The boring, simple question is, “Why was the card so weak?” To this we can ascribe poor planning on the UFC's part plus a little bad luck. The original plan was to have former bantamweight champion Cody Garbrandt face Figueiredo in the main event. The card still would have been weak, but it would have likely outsold Nunes vs. Pennington, or, for that matter, UFC 250, Nunes vs. Spencer, from earlier this year. Then, however, Garbrandt suffered an injury. Nevertheless, part of the blame is on the UFC for spreading itself out so thin with endless cards every weekend and not scheduling more big matches for UFC 255. If the card being even remotely attractive hinges on Cody Garbrandt—who has pulled out of big fights before—showing up, you've done something wrong.
The more interesting question here is what to do with Shevchenko and Figueiredo. Here we go back to a cornerstone of one of my earliest articles. There are three types of fighting; for entertainment, for sport, and for one's life. It's been a long time since there was any element of the latter in the organization—not since the 90s, at least—and the modern UFC is a mix of sport and entertainment, which is where the ambiguity comes in. If the UFC was only fighting for sport, then the answer would be simple. The UFC’s two flyweight champs are among the greatest pound-for-pound fighters in the world and thus should be featured in the main and co-main events of PPVs for as long as they retain that status.
And if the UFC were purely entertainment, then the answer would be equally clear. You banish Valentina and Figueiredo to the preliminary card—or possibly cut them altogether if their paycheck doesn't justify their drawing power. Don't scoff at this. After all, the UFC traded away Demetrious Johnson, maybe the greatest fighter of all time, for an unproven, but more entertaining personality in Ben Askren. And the UFC outright cut the third-best female flyweight on the planet, Liz Carmouche, immediately after she dropped a decision to Shevchenko, in large part because they considered her boring. Dana White also famously threatened to cut Anderson Silva for a lackluster performance in defending his championship against Thales Leites.
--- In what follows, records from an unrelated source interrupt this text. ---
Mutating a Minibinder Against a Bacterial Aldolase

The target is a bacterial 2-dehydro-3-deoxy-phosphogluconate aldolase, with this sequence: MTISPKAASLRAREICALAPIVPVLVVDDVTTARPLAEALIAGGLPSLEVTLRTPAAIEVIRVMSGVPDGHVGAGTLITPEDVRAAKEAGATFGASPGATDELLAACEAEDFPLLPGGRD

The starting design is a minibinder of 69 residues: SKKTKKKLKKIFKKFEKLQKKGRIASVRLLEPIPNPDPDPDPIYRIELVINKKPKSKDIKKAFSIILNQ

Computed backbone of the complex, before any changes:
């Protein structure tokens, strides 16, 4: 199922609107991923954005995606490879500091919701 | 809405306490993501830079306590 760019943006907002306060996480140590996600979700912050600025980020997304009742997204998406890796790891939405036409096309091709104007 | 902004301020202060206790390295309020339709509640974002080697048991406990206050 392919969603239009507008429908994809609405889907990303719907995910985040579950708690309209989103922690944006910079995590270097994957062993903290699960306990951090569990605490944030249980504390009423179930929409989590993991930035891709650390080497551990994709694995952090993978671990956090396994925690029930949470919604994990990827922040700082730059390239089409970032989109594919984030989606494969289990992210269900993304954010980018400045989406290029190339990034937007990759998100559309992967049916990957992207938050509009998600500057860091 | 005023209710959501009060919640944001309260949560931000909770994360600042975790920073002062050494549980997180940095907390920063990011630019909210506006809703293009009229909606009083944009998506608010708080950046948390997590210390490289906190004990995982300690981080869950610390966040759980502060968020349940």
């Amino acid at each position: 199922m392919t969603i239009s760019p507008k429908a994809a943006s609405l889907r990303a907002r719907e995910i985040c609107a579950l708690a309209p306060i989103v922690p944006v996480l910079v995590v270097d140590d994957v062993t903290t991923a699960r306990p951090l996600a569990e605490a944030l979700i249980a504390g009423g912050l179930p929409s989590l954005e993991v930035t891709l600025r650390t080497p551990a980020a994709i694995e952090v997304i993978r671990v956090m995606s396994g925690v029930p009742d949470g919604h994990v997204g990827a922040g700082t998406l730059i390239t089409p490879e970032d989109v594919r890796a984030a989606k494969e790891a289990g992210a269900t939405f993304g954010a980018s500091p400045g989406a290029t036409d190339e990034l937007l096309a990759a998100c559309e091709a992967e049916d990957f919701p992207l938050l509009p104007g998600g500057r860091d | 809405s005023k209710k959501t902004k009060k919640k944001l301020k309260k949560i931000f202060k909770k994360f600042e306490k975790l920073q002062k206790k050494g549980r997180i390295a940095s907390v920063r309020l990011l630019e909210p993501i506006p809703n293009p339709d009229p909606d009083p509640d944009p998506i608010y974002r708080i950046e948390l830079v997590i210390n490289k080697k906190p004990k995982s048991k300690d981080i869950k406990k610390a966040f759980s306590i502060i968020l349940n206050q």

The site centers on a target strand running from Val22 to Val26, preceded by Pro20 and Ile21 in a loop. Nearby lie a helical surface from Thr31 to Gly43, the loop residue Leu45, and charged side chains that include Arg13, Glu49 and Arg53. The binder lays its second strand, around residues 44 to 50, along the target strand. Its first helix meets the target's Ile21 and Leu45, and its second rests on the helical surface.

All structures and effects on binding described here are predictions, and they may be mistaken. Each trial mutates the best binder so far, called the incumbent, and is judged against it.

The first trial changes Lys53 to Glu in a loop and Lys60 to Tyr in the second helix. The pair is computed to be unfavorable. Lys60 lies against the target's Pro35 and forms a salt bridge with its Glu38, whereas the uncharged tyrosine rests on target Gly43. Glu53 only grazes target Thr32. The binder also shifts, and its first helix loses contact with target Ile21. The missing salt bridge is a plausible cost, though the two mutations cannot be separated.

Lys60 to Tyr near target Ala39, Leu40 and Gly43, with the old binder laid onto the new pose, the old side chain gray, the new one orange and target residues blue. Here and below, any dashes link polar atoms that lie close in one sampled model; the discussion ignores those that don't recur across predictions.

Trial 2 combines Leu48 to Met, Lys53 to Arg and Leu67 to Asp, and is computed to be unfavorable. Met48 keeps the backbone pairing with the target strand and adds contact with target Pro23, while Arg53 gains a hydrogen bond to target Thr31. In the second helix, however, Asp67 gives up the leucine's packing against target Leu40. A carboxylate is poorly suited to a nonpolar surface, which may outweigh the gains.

So what to do? Shevchenko and Figueiredo are great champions but they're terrible pay-per-view draws. Amusingly, the answer is something the UFC used to do but has increasingly gone away from: feature these champions on free fight cards. Not pay-per-view or ESPN+, but the few free cards on ESPN’s flagship channel. For one, this would vastly increase their exposure and possibly lead to them becoming PPV stars in the future. Figueiredo looked tremendous and unbeatable in securing a guillotine choke against Alex Perez, proving that there are no safe places against him. If you stand with him, he will knock you out, and if you go to the ground, he will submit you. But how many people actually saw it? An order of magnitude less than would have on free television. Additionally, it will improve ratings, for however much that is worth to the company. More importantly, there is so little upside here. How many additional PPVs are going to be sold by Shevchenko’s and Figueiredo’s names attached, compared to how many the UFC would sell based in its own brand name alone? Perhaps a few thousand, at most? Are such relative peanuts worth it? Pay-per-view main and co-main events should be reserved either for established stars like Conor McGregor, Khabib Nurmagomedov and Jon Jones, or else others with a solid chance of getting there, like Israel Adesanya and Kamaru Usman.
Why has the UFC gone away from this tried and true strategy? After all, Johnson defended his title five times on free television. My guess is that ever since Endeavor bought the company in 2016 for a laughably inflated $4 billion, it has increasingly tried to squeeze as much money as possible from the company quickly, especially since the UFC is by far the most profitable piece of Endeavor’s portfolio. The pandemic has only made this reality more stark, given the havoc it's wrought on Hollywood. This in turn leads to very short-term thinking, where one prefers to make $10 today rather than $100 in a year.
Nevertheless, it puts world champions who aren't big draws in a tough bind, where they're stuck selling a few thousand additional PPVs in front of a small, increasingly shrinking audience. One hopes that these champions will be featured more on free television, but I won't hold my breath.